Мне хочется сказать: нахожусь на самом деле, потому что того требует привычный для меня образ мысли, воспитание, нежелание следовать моде, в конце концов, но и сегодня затрудняюсь противопоставить прожитые и пережитые там и здесь: очень уж очевидно и осознанно там ничуть не менее, чем здесь, ощущал я себя вписанным каждой жилкой в ясную и устойчивую логическую, сюжетную, образную систему, переход из здесь в там всякий раз совершался так же равноправно, естественно, логически обеспеченно, как и обратный переход, — «зная все это, я не могу не прислушаться к странным мифам моей души», — писал К.Г.Юнг о своих видениях.
(Я ничего не утверждаю, тем более никого не убеждаю, и уж вовсе не желаю выставить себя вызывающим интерес феноменом, меняющим пространства обитания: просто рассказываю о том, что прочно живет в моей памяти, воображении, не оставляет меня, томит напоминанием в проживаемую мной пору. Рассказ о стариковской ночи, одной из тех, что нередко выпадают на мою долю, о моем позднем времени был бы неполон без этих впечатлений, оказавшихся значимым перевалом на пути к тому Великому Быть Может, которое, если и понимается иначе, не поддается, пока мы здесь, иному обозначению, кроме как небытие. При этом я забочусь, в общем-то, о том, чтобы пометить впечатления, опускаю многие подробности, в особенности такие, которые могли бы показаться нарочитыми, придуманными. Сообщи я, к примеру, что помещения этой самой «клиники у Красных ворот» вдруг заполнялись густым белым паром, какой выпускают теперь на эстраде при выступлении популярных певцов, или что на столах у врачей и сестер там стояли почему-то корзины с красиво сформованными ярких цветов овощами — репой, свеклой, томатами, огурцами, морковью, — это тотчас смотрелось бы недостоверностью. А ведь так оно и было...)

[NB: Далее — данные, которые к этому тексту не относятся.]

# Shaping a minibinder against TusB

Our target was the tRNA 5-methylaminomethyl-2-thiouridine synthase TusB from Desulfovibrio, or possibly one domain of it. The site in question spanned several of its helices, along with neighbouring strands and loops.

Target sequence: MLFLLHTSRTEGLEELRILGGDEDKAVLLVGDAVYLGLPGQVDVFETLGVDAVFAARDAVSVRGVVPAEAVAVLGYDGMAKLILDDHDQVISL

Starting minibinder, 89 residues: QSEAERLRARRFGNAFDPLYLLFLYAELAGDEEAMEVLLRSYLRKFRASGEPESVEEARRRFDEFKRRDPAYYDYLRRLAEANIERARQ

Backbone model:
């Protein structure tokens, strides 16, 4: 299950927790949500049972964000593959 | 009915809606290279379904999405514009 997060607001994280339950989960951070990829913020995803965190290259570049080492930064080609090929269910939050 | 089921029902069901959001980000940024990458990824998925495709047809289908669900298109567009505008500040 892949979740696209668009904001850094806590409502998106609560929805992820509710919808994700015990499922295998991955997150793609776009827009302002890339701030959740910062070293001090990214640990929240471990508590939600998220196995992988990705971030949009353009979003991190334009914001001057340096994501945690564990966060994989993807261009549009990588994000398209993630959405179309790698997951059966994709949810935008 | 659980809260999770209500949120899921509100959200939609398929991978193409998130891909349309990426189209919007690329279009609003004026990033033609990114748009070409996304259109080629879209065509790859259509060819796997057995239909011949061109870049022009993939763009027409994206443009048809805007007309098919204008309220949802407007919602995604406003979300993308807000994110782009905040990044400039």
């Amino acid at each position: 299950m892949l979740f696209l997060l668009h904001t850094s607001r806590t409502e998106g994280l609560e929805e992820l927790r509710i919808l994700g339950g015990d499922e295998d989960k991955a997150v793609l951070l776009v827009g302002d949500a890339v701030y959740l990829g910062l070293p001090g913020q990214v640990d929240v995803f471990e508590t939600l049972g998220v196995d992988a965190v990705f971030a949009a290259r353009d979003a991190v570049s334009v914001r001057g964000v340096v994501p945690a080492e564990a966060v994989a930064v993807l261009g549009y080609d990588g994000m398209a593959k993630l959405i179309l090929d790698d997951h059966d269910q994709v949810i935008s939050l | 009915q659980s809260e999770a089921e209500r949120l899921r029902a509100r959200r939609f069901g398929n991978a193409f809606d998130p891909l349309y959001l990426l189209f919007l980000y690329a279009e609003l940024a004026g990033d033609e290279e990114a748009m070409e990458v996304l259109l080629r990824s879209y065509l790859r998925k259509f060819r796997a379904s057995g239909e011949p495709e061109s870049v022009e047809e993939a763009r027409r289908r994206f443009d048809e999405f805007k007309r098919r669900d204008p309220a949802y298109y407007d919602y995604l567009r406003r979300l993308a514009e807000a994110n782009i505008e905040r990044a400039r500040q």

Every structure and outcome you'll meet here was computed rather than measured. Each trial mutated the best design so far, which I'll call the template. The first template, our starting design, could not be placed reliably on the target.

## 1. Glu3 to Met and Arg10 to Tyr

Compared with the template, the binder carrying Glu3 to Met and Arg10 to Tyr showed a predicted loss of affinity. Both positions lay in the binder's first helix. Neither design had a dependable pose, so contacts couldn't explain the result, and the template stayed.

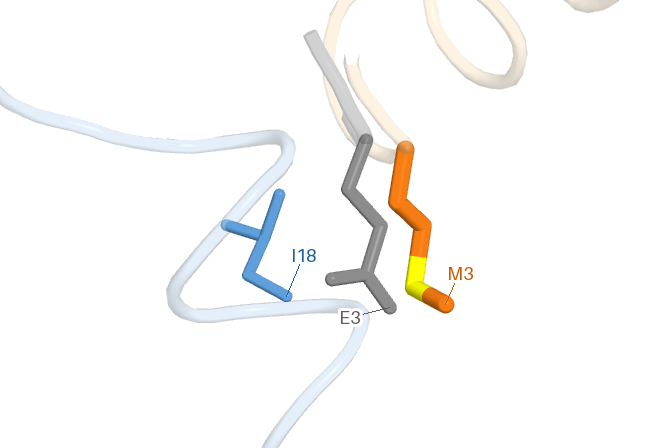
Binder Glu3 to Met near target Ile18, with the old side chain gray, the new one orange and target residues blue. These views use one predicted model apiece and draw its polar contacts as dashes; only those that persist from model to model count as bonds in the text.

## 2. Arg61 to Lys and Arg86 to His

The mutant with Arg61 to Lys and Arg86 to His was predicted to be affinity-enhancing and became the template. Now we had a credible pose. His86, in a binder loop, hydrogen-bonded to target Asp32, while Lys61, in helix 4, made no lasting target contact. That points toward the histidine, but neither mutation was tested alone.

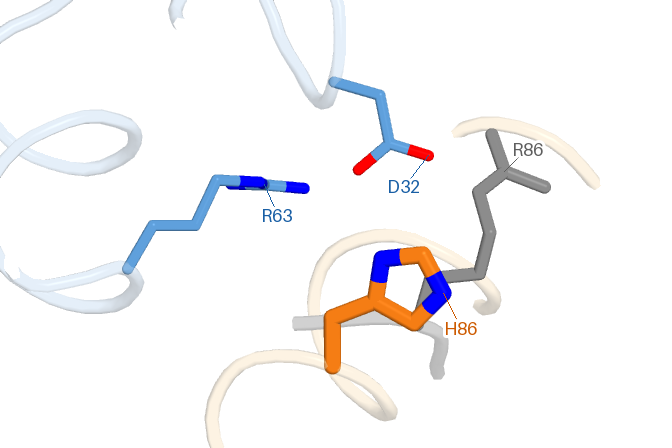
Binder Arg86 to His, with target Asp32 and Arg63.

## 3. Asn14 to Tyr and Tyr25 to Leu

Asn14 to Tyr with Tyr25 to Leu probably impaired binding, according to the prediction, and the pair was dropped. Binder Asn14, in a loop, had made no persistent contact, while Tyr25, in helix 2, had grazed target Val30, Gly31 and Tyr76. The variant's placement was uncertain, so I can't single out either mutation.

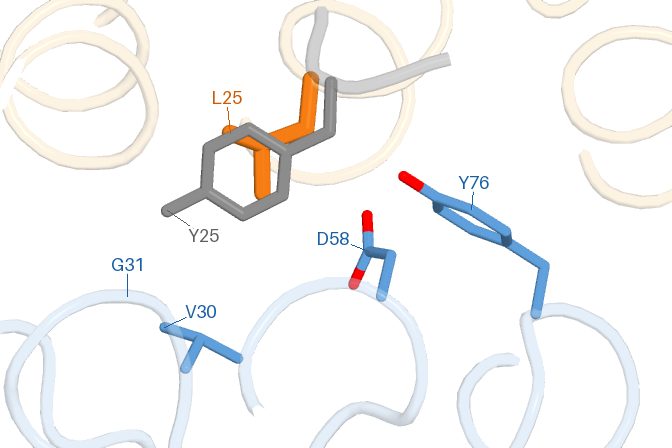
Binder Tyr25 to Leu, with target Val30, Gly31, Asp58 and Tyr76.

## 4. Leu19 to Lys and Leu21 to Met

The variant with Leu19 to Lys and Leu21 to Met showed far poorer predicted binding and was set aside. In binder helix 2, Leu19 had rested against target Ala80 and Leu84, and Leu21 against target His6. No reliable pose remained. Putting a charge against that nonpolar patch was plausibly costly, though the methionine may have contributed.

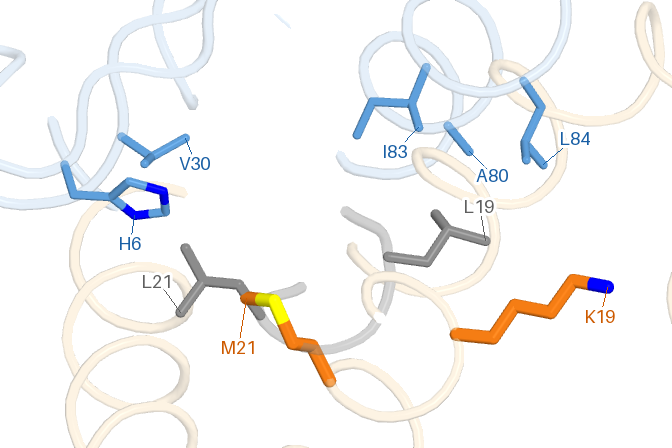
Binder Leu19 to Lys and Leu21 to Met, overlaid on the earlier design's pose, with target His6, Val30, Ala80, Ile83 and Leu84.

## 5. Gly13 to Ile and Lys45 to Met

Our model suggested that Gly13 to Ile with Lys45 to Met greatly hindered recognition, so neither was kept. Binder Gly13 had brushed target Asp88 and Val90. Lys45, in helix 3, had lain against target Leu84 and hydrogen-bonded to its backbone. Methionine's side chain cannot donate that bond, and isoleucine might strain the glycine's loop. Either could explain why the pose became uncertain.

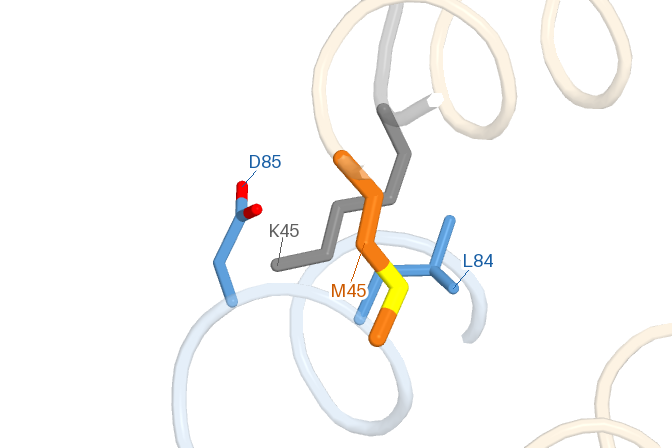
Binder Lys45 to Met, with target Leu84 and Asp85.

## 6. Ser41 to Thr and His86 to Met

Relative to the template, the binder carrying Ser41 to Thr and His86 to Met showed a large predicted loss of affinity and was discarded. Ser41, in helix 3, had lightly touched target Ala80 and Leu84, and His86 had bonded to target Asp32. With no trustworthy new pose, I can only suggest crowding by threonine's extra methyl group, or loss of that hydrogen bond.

Когда-то в юности мне попала в руки повесть Джека Лондона, названная в переводе (если не ошибаюсь) «Звездный скиталец». С тех давних пор вещь эту я не перечитывал и не испытывал потребности перечитать: суть ее прочно застряла в памяти, подробности не представляются значимыми. Героя повести, за что-то арестованного, добиваясь от него признания, подвергают изощренной пытке: заталкивают в тесный мешок и туго зашнуровывают, так, что он не имеет ни малейшей возможности двигаться. Через несколько часов м'yки становятся нестерпимыми. Но герой находит выход из положения. В буквальном смысле слова — находит выход. Он обнаруживает в себе способность выходить из собственного тела и, пока оно, стянутое ремнями, покоится под надзором палачей, вне его совершает удивительные путешествия в пространстве и во времени. Повесть числится по разряду ненаучной фантастики.